Monique Frydman's work shows a great attachment to painting and to techniques and materials to which she has been faithful since the beginning: a dose of chance (which she distributes according to the periods), the use of different techniques of progressive impregnation color on multiple media (linen, cotton, Japanese paper, tarlatan, pigments and pastels), the balance between pictorial work and graphic work with the use of paper. Her works show a desire for the physical immersion in the
color, which makes her favor monumental formats.
The artist belongs to this postmodernist generation of the radical deconstruction of the painting, but her practice inscribes it in counterpoint: painting becomes for her the place of the inscription of the "sensitive exemplary": since her first figurative and militant paintings
from the 1970s, glued tissue paper (Judith triumphans, 1978) to the large abstract paintings that she developed in series from the 1980s (Jaune Secret I, 1989).
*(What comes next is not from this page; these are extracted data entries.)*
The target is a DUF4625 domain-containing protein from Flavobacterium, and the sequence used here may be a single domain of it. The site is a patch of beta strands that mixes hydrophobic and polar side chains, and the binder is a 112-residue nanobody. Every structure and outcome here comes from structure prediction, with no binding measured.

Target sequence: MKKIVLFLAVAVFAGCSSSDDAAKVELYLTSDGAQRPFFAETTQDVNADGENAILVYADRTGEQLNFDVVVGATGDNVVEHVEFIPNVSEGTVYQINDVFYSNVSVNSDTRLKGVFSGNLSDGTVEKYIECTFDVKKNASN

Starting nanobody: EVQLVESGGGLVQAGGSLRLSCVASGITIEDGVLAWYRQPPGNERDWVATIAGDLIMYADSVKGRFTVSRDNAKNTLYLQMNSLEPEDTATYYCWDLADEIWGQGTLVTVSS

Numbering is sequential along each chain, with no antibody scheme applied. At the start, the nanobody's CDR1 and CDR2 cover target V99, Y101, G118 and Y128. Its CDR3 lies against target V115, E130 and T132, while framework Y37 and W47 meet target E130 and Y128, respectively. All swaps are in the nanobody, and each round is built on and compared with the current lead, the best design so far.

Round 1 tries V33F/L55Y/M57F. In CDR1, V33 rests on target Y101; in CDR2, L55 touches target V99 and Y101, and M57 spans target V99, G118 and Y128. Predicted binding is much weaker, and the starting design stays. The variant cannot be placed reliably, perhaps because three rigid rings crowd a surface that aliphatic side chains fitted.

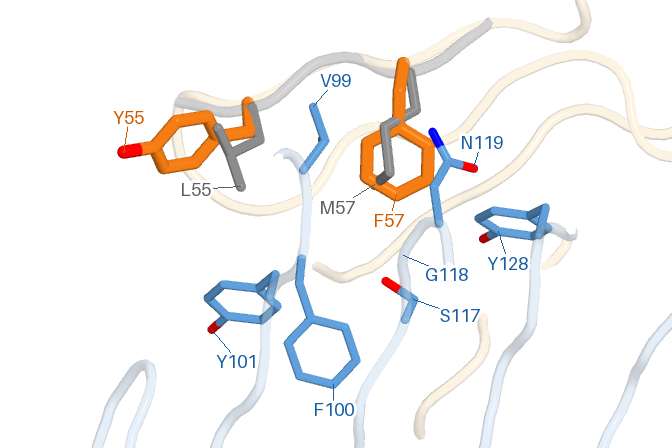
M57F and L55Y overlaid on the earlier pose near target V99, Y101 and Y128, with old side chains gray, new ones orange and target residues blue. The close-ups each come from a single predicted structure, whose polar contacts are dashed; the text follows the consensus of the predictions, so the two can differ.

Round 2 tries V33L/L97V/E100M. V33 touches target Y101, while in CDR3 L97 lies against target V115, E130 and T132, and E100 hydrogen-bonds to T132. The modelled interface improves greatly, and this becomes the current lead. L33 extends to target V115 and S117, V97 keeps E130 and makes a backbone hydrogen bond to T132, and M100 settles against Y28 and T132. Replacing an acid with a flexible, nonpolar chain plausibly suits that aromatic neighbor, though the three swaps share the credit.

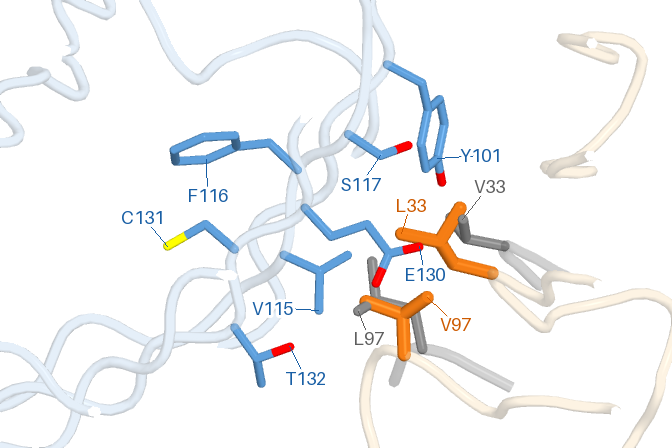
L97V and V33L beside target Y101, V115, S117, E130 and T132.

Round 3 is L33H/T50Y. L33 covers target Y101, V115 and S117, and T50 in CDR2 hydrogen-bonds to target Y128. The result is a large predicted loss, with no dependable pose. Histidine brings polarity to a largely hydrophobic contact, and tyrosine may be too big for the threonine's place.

The practice of frottage (often using strings, arranged on the back of the canvas) is that which, in the work of the artist, controls what happens in suspension on the canvas – painting, drawing, lines, surface , lineaments of figures – by the color/light effect, dispensed by the volatile matter of pure pigment or pastel block, or by that, fluid, of acrylic paint. She works in series of colors, alternately twilight and crackling, of which she experiments the mass, the flexibility, the vibration, the transparency.